The boat's name closely resembles Gringolet, the name of Sir Gawaine's horse. Gollancz tries to make a reconstruction on the Germanic origins of the name. Still, it is based on a lot of assumptions: that Wade's boat was a winged boat, whose Germanic name was Wingalet or Wingalock, confused with Wade's son Wayland's feathered flying contraption. And while he concedes that the better form of the horse's name is "Guingelot" without the "r", he was dismissive of the view the name was of Celtic in origin, as expressed by Gaston Paris.

==Old English fragment of Wade==
In the 19th century, three lines from the lost Old English Tale of Wade were found, quoted in a Latin homily in MS. 255 in the Library of Peterhouse, Cambridge:

| Ita quod dicere possunt cum Wade:
 Summe sende ylves & summe sende nadderes, sumne sende nikeres the biden watez wunien. Nister man nenne bute ildebrand onne. | "The homilist cites some comments made by Wade in the Tale:
 Some are elves, some are adders, and some are nixies that (dwell near water?). There is no man except Hildebrand alone." —Wentersdorf tr. | |

On the same passage, Gollancz gave the following alternate translation: "We may say with Wade that [all creatures who fell] became elves or adders or nickors who live in pools; not one became a man except Hildebrand"

The context of the quote has been variously conjectured. Rickert speculated that the situation resembled the scene in the Waldere fragment, "in which Widia, Wate's grandson, and Hildebrand rescue Theodoric from a den of monsters". Karl P. Wentersdorf stated that "Wade is here boasting of his victorious adventures with many kinds of creatures". Alaric Hall ventures that some antagonistic force has magically "sent" monstrous beings to beset Wade, though he cautions that the fragment is too short for certainty.

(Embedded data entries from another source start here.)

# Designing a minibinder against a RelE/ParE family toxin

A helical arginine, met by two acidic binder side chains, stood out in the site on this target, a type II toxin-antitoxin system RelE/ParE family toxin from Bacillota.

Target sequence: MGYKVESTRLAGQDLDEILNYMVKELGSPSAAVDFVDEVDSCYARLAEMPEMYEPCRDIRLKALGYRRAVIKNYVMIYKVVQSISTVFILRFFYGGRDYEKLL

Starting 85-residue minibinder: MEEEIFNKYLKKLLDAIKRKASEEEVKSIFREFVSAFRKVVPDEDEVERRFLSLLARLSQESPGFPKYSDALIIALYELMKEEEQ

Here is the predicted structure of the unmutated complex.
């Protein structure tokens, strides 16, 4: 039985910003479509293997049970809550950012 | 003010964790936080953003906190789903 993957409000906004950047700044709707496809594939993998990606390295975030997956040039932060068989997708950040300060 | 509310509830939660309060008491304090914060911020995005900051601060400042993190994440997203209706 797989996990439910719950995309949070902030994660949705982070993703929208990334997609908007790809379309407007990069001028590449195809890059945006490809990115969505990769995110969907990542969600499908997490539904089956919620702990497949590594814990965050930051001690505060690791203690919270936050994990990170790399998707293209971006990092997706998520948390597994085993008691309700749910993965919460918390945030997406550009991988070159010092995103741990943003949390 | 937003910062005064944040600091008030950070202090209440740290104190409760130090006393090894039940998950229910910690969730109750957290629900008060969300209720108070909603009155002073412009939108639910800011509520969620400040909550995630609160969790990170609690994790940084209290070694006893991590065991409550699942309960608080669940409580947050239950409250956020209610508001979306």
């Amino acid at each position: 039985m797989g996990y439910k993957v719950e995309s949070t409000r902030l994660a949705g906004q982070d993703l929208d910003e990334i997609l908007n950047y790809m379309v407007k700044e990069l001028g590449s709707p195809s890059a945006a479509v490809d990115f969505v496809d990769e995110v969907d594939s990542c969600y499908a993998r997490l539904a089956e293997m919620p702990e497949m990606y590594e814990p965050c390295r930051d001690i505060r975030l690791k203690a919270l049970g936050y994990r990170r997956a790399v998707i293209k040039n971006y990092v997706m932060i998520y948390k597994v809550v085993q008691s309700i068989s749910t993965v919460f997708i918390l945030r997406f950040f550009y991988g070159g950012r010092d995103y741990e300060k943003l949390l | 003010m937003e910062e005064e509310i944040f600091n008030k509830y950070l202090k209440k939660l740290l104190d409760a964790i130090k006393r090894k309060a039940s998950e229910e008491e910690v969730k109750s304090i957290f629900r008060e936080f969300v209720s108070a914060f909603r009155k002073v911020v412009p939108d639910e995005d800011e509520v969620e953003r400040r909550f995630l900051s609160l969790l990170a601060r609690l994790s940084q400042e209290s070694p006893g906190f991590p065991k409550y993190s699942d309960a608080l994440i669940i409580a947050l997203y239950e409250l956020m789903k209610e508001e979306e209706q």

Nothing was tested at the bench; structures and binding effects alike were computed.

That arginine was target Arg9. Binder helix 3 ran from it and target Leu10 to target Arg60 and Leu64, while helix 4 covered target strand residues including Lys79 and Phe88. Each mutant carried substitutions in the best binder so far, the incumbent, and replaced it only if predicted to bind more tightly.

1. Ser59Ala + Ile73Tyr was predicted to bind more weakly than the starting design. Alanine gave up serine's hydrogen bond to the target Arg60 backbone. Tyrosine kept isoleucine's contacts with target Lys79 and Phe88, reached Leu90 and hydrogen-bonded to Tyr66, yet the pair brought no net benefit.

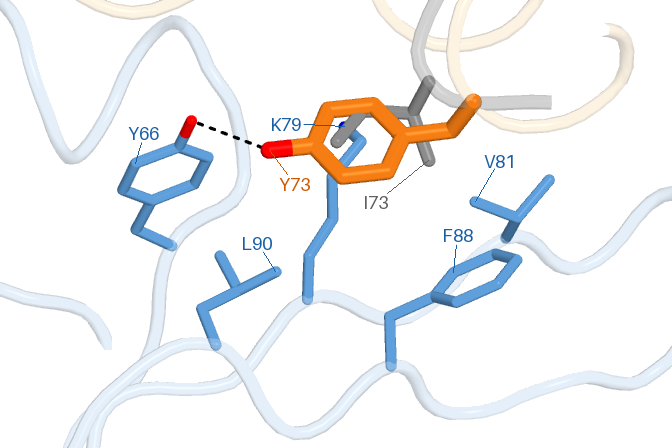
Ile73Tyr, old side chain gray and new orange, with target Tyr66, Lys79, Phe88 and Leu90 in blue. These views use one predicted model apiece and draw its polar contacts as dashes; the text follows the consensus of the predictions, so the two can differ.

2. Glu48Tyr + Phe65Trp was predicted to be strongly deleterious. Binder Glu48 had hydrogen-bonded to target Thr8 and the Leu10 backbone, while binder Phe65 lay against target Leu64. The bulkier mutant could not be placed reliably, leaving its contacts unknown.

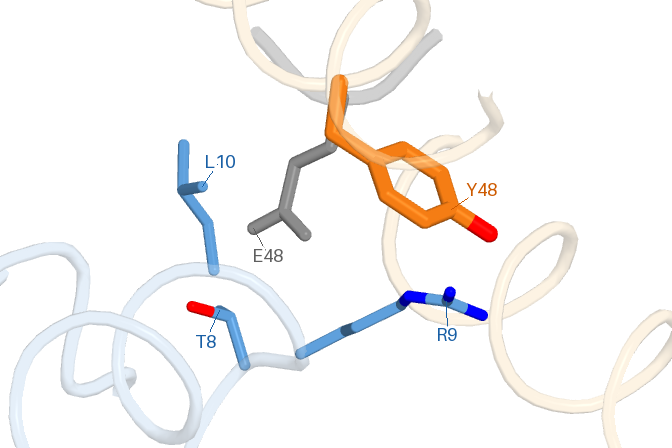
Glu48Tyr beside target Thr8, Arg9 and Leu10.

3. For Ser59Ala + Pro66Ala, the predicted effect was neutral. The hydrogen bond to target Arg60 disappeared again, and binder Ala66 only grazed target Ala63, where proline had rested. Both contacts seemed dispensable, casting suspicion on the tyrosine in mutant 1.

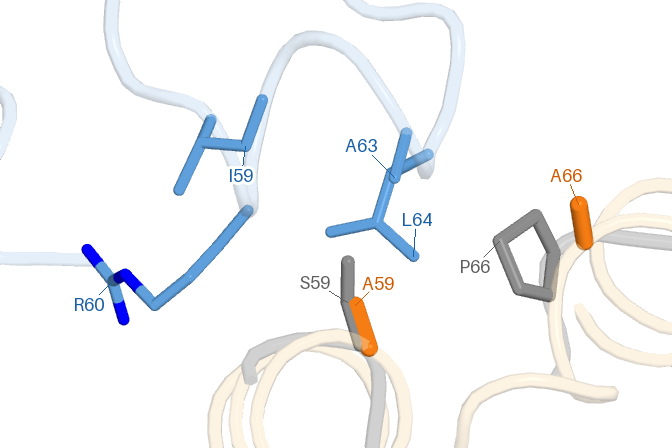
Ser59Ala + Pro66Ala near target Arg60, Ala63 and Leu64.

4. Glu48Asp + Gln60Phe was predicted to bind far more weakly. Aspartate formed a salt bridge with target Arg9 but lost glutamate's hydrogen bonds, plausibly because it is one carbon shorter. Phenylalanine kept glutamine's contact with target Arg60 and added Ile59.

In 2025 it was suggested by James Wade and Seb Falk that the quote was misquoted and reads as follows:

| Some are wolves and some are adders; some are sea snakes that dwell by the water. There is no man at all but Hildebrand. | |

“Here were three lines apparently talking about elves and sea monsters which exactly puts you in this world of Beowulf and other Teutonic legends,” said Dr. Wade. “What we realized is that there are no elves in this passage, there are no sea monsters and, in the study of the handwriting, everyone has gotten it wrong until now.”

==Folklore==
Stones at Mulgrave near Whitby were said to be the grave of the dead sea-giant (they were known as "Waddes grave"). A tale was told of Sleights Moor in Eskdale, North Yorkshire. During the building of Mulgrave Castle and Pickering Castle, Wade and his wife Bell would throw a hammer to and fro over the hills. (A possible Roman road, called "Wade's Causeway" or "Wade's Wife's Causey" locally, was also said to have been built in this manner.) One day Wade's son grew impatient for his milk and hurled a stone that weighed a few tonnes across Eskdale to where his mother was milking her cow at Swarthow on Egton Low Moor. The stone hit Bell with such force that a part of it broke off and could be seen for many years until it was broken up to mend the highways.

In local folklore, the Hole of Horcum in North Yorkshire was formed where Wade scooped up earth to throw at his wife.

== Legacy ==

The Middle-earth character Eärendil sails the sky in a ship named Vingilot or Wingelot, which scholars note is close to the name of Wade's boat Guingelot. In one of his linguistic writings, Parma Eldalamberon 15, the creator of Middle-earth, J. R. R. Tolkien, explicitly noted "Wade = Earendel". Tolkien's biographer Humphrey Carpenter remarked that Eärendil "was in fact the beginning of Tolkien's own mythology".